The WebHookVerifySignatureFilter provides ready to use implementation of signature calculation for SHA-1 and SHA-256 algorithms. If one of those algorithms is sufficient for given receiver needs it is enough to call ComputeRequestBodySha1HashAsync or ComputeRequestBodySha1HashAsync and pass request and the secret value as parameters. If different algorithms are needed (for example SHA-384 or SHA-512) it requires a little bit more effort (which makes one wish for more generic implementation, maybe with option for providing HMAC instance through parameter). The additional effort involves managing the request body stream. The current stream position must be pointing to its beginning before and after the hashing. If the stream doesn't support seeking, it requires enabling request buffering.

public class WebSubWebHookSecurityFilter : WebHookVerifySignatureFilter, IAsyncResourceFilter
{
    ...

    public async Task OnResourceExecutionAsync(ResourceExecutingContext context,
        ResourceExecutionDelegate next)
    {
        ...

        if (HttpMethods.IsPost(context.HttpContext.Request.Method))
        {
            ...

            byte[] actualSignature = await ComputeRequestBodySha512HashAsync(request,
                Encoding.UTF8.GetBytes(secret));
            if (actualSignature == null)
            {
                context.Result = new BadRequestResult();
                return;
            }

            ...
        }

        ...
    }

    private static async Task<byte[]> ComputeRequestBodySha512HashAsync(HttpRequest request,
        byte[] secret)
    {
        await PrepareRequestBody(request);

        using (HMACSHA512 hasher = new HMACSHA512(secret))
        {
            try
            {
                Stream inputStream = request.Body;

                int bytesRead;
                byte[] buffer = new byte[4096];

                while ((bytesRead = await inputStream.ReadAsync(buffer, 0, buffer.Length)) > 0)
                {
                    hasher.TransformBlock(buffer, inputOffset: 0, inputCount: bytesRead,
                        outputBuffer: null, outputOffset: 0);
                }

                hasher.TransformFinalBlock(Array.Empty(), inputOffset: 0, inputCount: 0);

                return hasher.Hash;
            }
            finally
            {
                request.Body.Seek(0L, SeekOrigin.Begin);
            }
        }
    }

    private static async Task PrepareRequestBody(HttpRequest request)
    {
        if (!request.Body.CanSeek)
        {
            request.EnableBuffering();

            await request.Body.DrainAsync(CancellationToken.None);
        }

        request.Body.Seek(0L, SeekOrigin.Begin);
    }
}

Step 4 - Comparing signatures

We have actual and expected signatures, all that is left is to compare them. It is important not to forget about the security while doing this. Naive implementation could left the receiver open for timing attacks. Here we should use SecretEqual method which provides a time consistent comparison.

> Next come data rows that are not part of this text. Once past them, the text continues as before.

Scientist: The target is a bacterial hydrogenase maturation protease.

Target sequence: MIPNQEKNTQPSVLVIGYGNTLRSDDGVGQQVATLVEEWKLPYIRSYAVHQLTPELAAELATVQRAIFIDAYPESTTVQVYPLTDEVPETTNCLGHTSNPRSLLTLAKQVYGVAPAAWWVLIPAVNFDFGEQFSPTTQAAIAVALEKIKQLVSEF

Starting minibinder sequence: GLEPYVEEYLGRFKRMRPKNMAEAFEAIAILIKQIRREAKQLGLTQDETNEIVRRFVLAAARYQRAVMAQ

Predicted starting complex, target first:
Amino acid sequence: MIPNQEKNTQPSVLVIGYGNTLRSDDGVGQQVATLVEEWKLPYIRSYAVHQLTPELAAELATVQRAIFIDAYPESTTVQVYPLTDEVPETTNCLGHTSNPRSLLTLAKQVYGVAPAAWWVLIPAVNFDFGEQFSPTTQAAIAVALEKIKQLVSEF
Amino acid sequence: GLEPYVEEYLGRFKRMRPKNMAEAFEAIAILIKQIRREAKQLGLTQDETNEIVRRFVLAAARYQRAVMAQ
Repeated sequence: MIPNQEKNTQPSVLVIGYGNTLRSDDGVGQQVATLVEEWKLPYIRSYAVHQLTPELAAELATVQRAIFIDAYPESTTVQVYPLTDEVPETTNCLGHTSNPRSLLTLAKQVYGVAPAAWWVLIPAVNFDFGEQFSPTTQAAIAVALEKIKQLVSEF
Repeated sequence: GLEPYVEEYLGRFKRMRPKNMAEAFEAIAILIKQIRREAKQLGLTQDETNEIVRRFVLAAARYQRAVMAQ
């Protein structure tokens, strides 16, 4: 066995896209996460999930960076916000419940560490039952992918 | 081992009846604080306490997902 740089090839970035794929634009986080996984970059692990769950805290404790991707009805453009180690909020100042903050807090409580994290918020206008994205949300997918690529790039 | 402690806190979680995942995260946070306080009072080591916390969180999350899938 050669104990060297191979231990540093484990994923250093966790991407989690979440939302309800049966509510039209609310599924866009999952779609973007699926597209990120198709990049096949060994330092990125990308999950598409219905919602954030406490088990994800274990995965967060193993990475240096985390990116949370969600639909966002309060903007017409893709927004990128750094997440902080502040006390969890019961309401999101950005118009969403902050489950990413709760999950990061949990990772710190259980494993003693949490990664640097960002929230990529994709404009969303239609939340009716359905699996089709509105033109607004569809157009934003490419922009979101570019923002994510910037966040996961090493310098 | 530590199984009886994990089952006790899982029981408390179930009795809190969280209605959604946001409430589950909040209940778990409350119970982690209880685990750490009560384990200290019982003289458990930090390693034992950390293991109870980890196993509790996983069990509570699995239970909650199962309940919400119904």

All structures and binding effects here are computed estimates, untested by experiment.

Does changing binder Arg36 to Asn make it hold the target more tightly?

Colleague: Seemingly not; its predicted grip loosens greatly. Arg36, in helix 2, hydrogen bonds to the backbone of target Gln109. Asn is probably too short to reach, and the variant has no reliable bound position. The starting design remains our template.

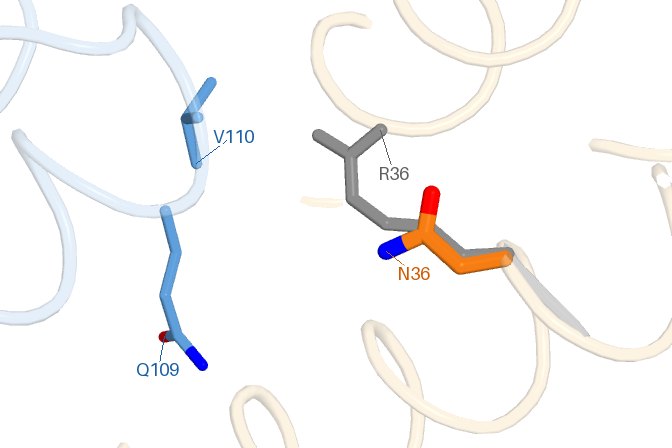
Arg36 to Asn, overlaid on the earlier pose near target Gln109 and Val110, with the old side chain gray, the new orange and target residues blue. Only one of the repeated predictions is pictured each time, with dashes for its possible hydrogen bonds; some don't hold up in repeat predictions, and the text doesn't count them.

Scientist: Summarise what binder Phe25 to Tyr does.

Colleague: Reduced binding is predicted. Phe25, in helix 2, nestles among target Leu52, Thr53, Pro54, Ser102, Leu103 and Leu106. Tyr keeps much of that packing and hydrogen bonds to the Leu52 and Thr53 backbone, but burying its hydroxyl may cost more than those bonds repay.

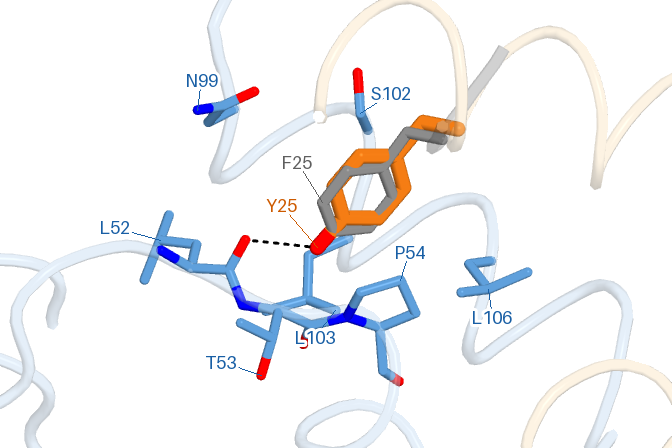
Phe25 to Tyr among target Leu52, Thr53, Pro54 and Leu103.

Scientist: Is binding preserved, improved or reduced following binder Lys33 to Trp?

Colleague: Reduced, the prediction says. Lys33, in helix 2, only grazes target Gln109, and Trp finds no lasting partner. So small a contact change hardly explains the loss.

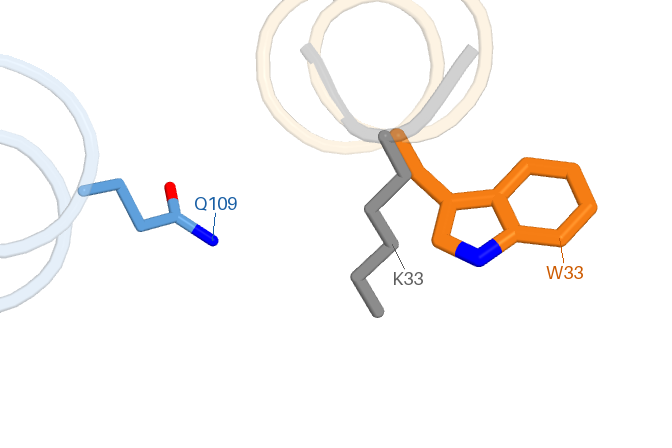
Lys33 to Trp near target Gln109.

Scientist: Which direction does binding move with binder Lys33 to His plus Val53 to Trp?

public class WebSubWebHookSecurityFilter : WebHookVerifySignatureFilter, IAsyncResourceFilter
{
    ...

    public async Task OnResourceExecutionAsync(ResourceExecutingContext context,
        ResourceExecutionDelegate next)
    {
        ...

        if (HttpMethods.IsPost(context.HttpContext.Request.Method))
        {
            ...

            if (!SecretEqual(expectedSignature, actualSignature))
            {
                context.Result = CreateBadSignatureResult("X-Hub-Signature");
                return;
            }
        }

        ...
    }
}

Of course CreateBadSignatureResult is provided for us as well.